Squeezed states \cite{[3]} of an electromagnetic field are non-classical
states in which the quantum fluctuations in one quadrature can be
reduced below the standard quantum limit at the expanse of the increased
fluctuations in the other quadrature such that the Heisenberg uncertainty
principle remains valid.

It is also interesting to try to use the other non-classical light in the
place of squeezed light and study its effect on the better sensitivity of
the interferometer in GWD. The different superpositions of coherent states
because of their non-classical nature are of our particular interest.
Yurke and Stoler \cite{[4]}, have predicted that a coherent state
propagating in a dispersive medium evolves into a superposition of two
coherent states $180^0$ out of phase. Another type of superposition of
coherent states, namely, even and odd coherent states was introduced by
Dodonov, Malkin, and Man'ko \cite{[5]}. Even coherent states are closely
related to the squeezed vacuum states because they too are the
superposition of even number of photons but with different coefficients.

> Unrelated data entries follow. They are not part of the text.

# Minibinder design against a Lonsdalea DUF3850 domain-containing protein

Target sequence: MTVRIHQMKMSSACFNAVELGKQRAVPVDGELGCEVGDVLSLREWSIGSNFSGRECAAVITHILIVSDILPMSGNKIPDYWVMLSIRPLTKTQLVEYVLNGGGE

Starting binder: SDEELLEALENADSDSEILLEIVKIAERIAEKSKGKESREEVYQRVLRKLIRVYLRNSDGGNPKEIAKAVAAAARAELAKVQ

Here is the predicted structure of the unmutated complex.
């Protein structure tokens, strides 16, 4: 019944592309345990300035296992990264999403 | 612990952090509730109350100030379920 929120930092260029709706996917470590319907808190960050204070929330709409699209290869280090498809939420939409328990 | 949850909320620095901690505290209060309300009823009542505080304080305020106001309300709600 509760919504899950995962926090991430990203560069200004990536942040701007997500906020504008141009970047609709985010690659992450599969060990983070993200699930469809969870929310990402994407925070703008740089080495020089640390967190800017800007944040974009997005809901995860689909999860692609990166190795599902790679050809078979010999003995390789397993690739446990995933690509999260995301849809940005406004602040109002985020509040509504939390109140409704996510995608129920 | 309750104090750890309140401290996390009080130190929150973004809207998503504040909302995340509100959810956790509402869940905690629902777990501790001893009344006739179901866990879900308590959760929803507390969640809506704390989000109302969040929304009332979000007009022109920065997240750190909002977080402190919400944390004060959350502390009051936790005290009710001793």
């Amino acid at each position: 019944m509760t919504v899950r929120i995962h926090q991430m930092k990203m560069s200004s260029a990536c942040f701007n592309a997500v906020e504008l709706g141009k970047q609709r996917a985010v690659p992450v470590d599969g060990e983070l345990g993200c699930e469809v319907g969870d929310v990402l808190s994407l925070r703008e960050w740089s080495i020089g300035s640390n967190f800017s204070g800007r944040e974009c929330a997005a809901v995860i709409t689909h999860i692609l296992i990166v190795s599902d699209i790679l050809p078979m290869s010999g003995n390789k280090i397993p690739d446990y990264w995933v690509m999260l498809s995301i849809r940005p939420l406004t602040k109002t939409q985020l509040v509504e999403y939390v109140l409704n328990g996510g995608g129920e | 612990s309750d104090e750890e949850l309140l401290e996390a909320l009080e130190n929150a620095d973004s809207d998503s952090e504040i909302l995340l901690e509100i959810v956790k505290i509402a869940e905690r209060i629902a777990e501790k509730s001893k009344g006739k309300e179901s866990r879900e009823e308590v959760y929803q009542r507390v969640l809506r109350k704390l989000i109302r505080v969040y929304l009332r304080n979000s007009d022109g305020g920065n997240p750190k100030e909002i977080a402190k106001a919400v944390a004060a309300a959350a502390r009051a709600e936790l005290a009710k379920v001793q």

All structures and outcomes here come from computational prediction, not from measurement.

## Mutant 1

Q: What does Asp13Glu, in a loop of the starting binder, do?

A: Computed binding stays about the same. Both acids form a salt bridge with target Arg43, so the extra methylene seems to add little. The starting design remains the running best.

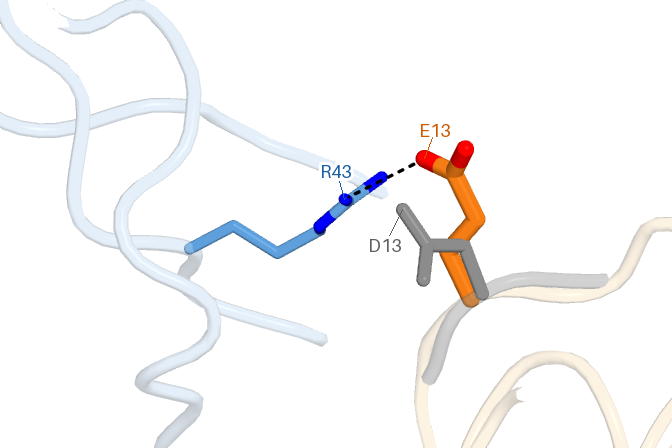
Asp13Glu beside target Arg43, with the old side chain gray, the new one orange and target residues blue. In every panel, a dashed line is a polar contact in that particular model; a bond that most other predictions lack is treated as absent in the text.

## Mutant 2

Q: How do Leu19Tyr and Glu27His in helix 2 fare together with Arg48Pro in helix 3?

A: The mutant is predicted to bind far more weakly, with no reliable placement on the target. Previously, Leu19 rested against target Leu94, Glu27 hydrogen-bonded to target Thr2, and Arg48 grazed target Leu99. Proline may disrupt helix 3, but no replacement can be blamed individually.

The non-classical properties of Yurke-Stoler coherent states and even and
odd coherent states have been discussed in \cite{[6]}. In Refs.\cite{[7]}
-\cite{[10]}, different theoretical possibilities regarding the generations
of even and odd coherent states have been discussed. The properties of
even and odd coherent states as a representatives of a set of nonclassical
light states have been considered recently by Nieto and Truax \cite{[11]}.

In the following sections we will study the effects of the non-classical
light on the optimal power of the input laser for interferometric GWD.
The most general analysis of non-classical states in interferometry was
done by Yurke, McCall and Klauder \cite{[12]}. We will following the
approach adopted by Ansari et al.\cite{[13]}, in which the noise error
can be expressed as a product of two factors with tensorial-like
structure, each of the factors being related to the geometry of
an interferometer and light states correspondingly.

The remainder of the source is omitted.